C’è il reggae di “Buona vita”, il fado portoghese di “Amalia” e il sorprendente duetto con Celentano, “La casa azul”. Un brano in cui si cimenta addirittura in spagnolo, un controsenso se pensiamo a ciò che dice nella meravigliosa “Hola (I Say)”: «A cosa è servito studiare spagnolo se la sola cosa che so dire è hola». Il senso che traspare al termine dell’ascolto del disco è proprio quello della libertà, di essere tutto e il contrario di tutto. La bellezza della vita che ho percepito vigorosa come non mai a un suo concerto del 2019. Sotto la pioggia di un’Arena di Verona piena di persone, ebbra di voci che urlavano all’unisono una frase tanto immediata quanto potente e profonda: “Credo negli esseri umani”. Non era la prima volta che vedevo Marco dal vivo, ma era la prima volta che avvertivo con cotanta irruenza l’entusiasmo di fare parte di questa caotica umanità che ci circonda. La gioia incontenibile del cogliere l’attimo, di amare tutto per qualche minuto. Senza pressioni o ansie, una goduria.

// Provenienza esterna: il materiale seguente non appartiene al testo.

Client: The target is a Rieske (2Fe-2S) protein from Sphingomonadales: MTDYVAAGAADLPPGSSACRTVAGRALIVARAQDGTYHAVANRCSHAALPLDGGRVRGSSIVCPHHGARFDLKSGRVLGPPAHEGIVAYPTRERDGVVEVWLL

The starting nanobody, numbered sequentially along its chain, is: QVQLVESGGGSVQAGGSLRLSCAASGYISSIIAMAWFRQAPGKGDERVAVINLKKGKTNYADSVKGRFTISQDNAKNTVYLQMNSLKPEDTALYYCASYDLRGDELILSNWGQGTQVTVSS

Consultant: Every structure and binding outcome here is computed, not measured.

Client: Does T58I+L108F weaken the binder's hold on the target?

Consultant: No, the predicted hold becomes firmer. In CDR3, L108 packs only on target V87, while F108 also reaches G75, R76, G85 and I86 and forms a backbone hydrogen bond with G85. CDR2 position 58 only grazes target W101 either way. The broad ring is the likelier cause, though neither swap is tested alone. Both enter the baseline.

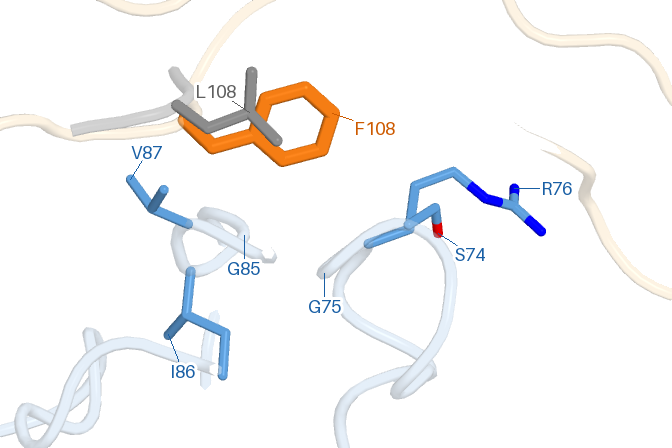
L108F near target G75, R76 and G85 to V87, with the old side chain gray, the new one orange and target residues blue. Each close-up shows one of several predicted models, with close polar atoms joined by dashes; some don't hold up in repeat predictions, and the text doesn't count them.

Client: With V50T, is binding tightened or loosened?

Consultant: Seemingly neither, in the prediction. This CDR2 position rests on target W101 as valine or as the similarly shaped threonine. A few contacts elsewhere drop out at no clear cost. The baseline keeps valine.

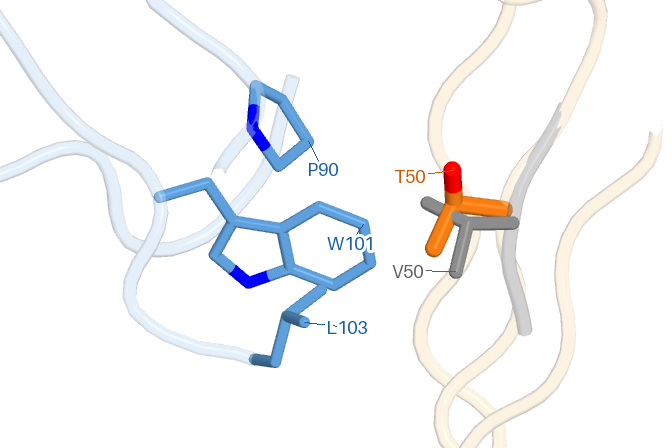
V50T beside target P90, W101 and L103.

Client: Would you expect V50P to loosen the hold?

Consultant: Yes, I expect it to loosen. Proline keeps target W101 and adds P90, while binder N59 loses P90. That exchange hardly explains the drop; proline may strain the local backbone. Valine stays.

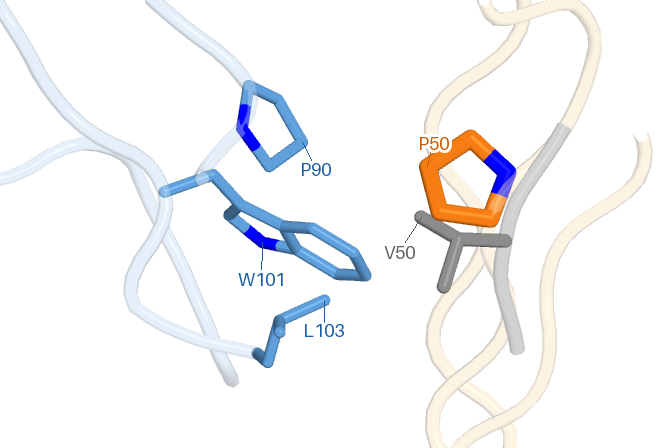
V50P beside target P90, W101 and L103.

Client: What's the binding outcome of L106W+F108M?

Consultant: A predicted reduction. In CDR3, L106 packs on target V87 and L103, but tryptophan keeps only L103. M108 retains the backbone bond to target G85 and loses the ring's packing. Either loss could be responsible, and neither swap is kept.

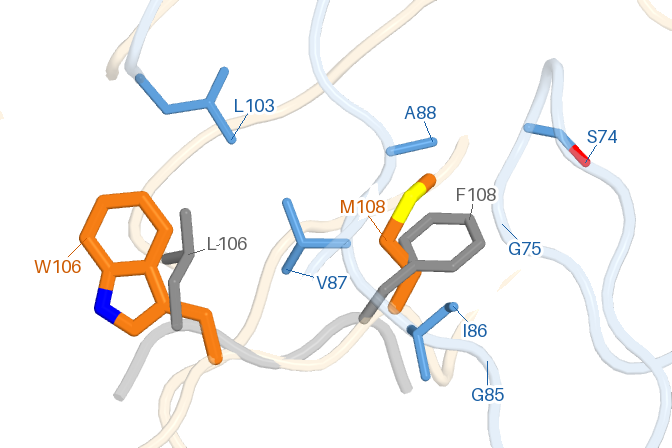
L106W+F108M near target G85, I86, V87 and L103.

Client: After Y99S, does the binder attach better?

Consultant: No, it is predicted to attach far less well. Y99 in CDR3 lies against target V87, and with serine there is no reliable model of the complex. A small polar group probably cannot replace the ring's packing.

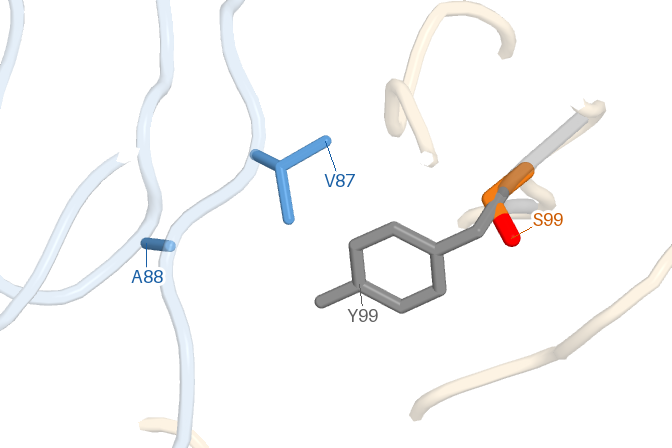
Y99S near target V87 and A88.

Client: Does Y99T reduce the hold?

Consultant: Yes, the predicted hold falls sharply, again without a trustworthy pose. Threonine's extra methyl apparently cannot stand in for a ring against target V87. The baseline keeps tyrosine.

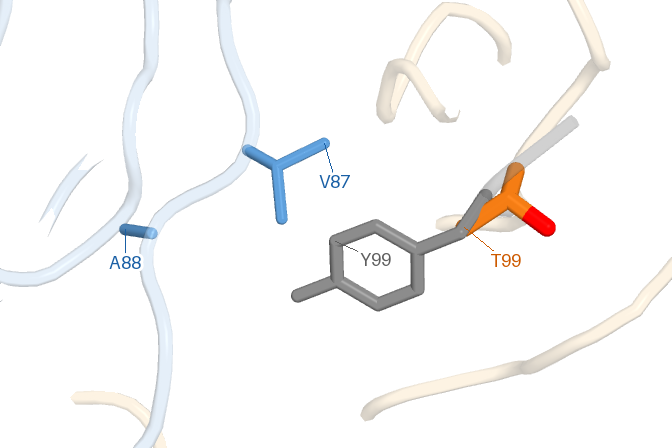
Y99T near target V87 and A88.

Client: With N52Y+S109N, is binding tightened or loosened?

«Libero, libero, libero, mi sento libero e canto di tutto quello che mi ha dato un brivido», si apre con questa frase il ritornello di “Parole in circolo”. Un singolo estratto da “Le cose che non ho”, la seconda parte di un concept album inaugurato da un disco che si chiama proprio come quel pezzo. Il 2015 è un anno importante per Mengoni, è l’anno in cui esce la sua canzone più amata in assoluto: “Guerriero”. Pensate che è il primo brano italiano a raggiungere contemporaneamente la vetta nelle vendite digitali, nelle radio e nello streaming. Con il suo sound elettro pop, diventa un inno contro il bullismo. Il protagonista del video è un bambino che trova il coraggio per affrontare i ragazzini che lo prendono in giro grazie al contributo di un supereroe ninja che esce da un fumetto e inizia a vegliare su di lui. Ma quel guerriero non è un duro alla Rambo, è la nostra fragile e tenace coscienza. È l’anima che ti prende per mano, ti impone di rialzarti e ti permette di gestire ogni insicurezza. Quelle insicurezze di cui lo stesso Marco, che soffre di dismorfismo, è pieno. Se un difetto per noi è insignificante, per lui è gigantesco. Per questo si trova in difficoltà ogni volte che ai concerti gli gridano “Sei bellissimo”. Come tutti gli artisti, sente le cose più degli altri. Le sue emozioni sono amplificate e questo lo porta a scrivere canzoni di successo, ma lo obbliga a vivere sempre con il fantasma della sindrome dell’impostore. Un fantasma beffardo che può provocare un perenne senso di inadeguatezza, può fargli credere di essere un disastro da cui scappare. «Proteggiti da me se sai come fare», canta in una canzone di dieci anni fa.

Ma da lui e dalla sua musica, i suoi molti ammiratori non si vogliono certo proteggere. Anzi, ci si vogliono immergere per un semplice motivo. Le sue canzoni profumano di bellezza, trasudano vita da tutti i pori. C’è la delusione di una storia finita a cui si aveva creduto tanto in “Ti ho voluto bene veramente”, la sofferenza di aver perso una persona che hai amato e con cui pensavi che saresti invecchiato di “I giorni migliori” e l’incontrastabile esigenza di scatenarsi delle hit “Io ti aspetto” e “Ma stasera”. Ci sono i sentimenti, l’amore in ogni sua forma. Esiste qualcosa di più bello? Forse intendeva proprio questo Dostoevskij, forse aveva ragione. La bellezza salverà il mondo.